冰蓝下床,气恼地将绳子从孩子腰间解开,心里的疼全溢到孩子身上,竟一时忘了她是如何又是为什么到了这儿。
敏敏被冰蓝解去绳子后,水汪汪的大眼睛注视着冰蓝没眨眼珠。冰蓝眼里更泛上疼,扭头又痛视那不可理喻的父亲,“你这么栓了她好久了?”真是太过份了!这在孩子心灵里得留下什么阴影!“你这叫虐待!是犯法!”
明朗垂头不语,像坐在审判席上。敏敏离岿蓝的手,走几步,投去爸爸的怀抱。爸爸拴她就是要去工作,算会不吵不闹地安静地在一边玩玩具,她身上的绳子给解下时,就是爸爸可是陪她会儿了。
敏敏到爸爸怀里依着,又小脸扭向冰蓝,看着。明朗手抚摸在女儿身上,眼望着女儿的小脸蛋,满脸宠爱温和。
冰蓝又望着有点愣。这父女默默温馨的场面,和她刚才的感觉,又截然的不同。
明朗没多解释,望向冰蓝又问:“你去哪?我送你走。”
冰蓝才又意识到,这是人家的家呢!人家算救了她,她在人家里睡了一夜,还激昂地痛愤了一通主人!又有点不好意思,“谢谢。”
明朗又垂头,对这两字无颜接受。
冰蓝也垂下头,那些丁默川种她心头的伤痛,开始往上泛。默然会儿道:“我自己走就好,谢谢。”说着,又望到女孩脸上,问,“你还要去上班吗?
这显然是问明朗,他忙嗯。
“还要……拴起她来?”
明朗闷声无语,除此他别无他法。
“她妈妈呢?”
“……去逝了。
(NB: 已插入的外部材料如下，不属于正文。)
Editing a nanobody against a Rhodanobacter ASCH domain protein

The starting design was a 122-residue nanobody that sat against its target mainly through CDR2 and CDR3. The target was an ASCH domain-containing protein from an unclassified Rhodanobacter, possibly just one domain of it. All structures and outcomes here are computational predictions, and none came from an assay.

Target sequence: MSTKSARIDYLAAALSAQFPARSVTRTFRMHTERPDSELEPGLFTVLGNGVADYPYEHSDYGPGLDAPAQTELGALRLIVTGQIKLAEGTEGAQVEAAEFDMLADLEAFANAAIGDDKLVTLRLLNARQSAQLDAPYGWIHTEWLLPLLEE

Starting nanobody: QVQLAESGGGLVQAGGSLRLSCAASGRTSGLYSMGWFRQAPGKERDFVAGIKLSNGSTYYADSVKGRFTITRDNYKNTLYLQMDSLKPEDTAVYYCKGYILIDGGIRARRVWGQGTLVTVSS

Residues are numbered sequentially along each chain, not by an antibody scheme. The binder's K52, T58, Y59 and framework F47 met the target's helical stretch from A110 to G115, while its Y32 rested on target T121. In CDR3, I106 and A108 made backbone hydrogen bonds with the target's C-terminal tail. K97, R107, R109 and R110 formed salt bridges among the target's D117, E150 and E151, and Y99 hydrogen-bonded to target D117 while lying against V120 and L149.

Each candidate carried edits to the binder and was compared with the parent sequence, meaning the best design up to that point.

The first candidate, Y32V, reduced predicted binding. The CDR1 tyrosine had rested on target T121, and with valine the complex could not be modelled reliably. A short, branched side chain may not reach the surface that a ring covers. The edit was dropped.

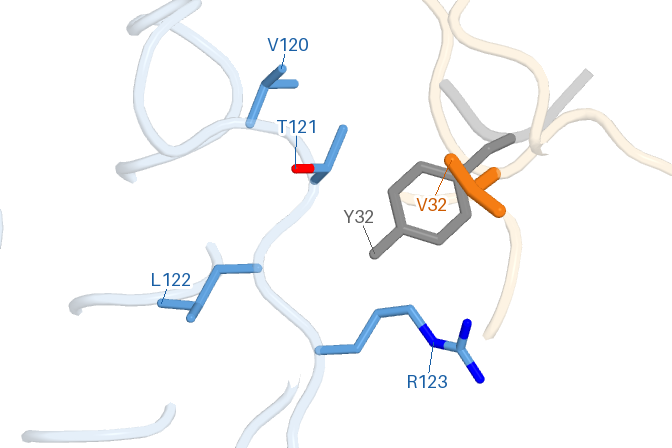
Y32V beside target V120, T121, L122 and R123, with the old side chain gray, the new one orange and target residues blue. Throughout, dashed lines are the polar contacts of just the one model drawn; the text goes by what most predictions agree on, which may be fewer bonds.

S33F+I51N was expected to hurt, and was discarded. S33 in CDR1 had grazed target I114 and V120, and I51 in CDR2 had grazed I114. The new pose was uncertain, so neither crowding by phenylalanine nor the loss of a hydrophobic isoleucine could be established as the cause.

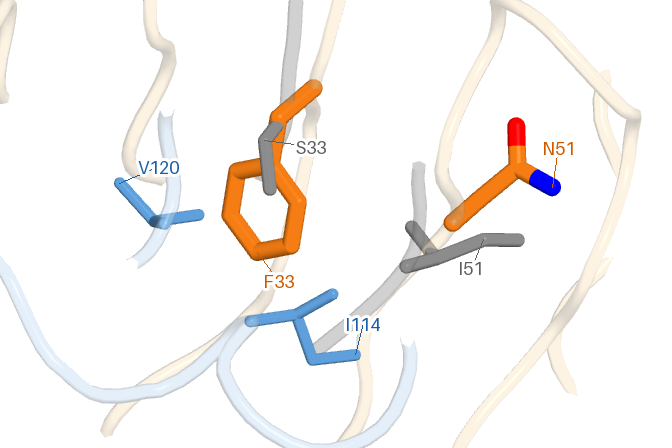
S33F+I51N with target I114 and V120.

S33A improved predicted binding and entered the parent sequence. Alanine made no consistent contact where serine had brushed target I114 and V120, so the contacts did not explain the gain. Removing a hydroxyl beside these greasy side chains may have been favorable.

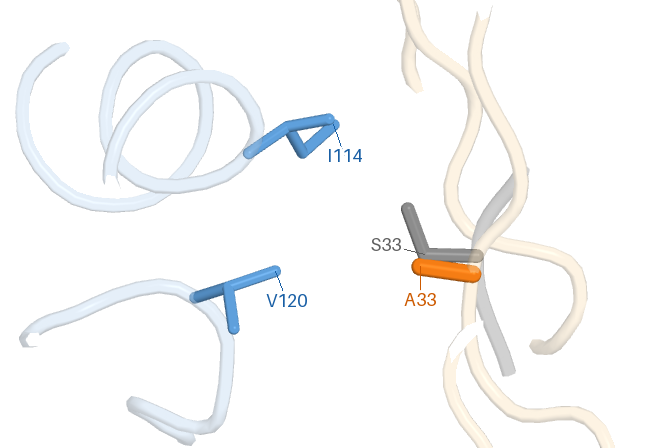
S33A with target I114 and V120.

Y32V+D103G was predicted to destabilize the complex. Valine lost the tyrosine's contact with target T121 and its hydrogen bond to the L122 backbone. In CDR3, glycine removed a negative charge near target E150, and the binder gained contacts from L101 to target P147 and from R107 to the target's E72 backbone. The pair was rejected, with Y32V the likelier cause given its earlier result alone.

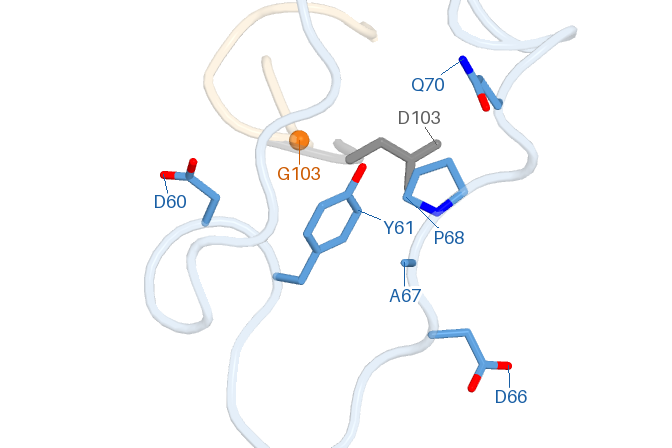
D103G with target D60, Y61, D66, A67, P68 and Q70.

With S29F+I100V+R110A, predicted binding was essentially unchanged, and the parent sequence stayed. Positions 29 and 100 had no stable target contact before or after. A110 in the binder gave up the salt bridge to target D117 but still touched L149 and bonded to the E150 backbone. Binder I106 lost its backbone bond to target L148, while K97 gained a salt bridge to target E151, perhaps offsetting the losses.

”
冰蓝立即想到对自己妈妈去世的那些感受,根本不是越来越淡忘。年龄小对死的概念还不是很清楚,是时间让她知道了什么叫死亡。妈妈刚去世时,她只觉得没有妈妈时刻陪在身旁的失落,时间越长,心空旷的感觉越来越让她难忍受。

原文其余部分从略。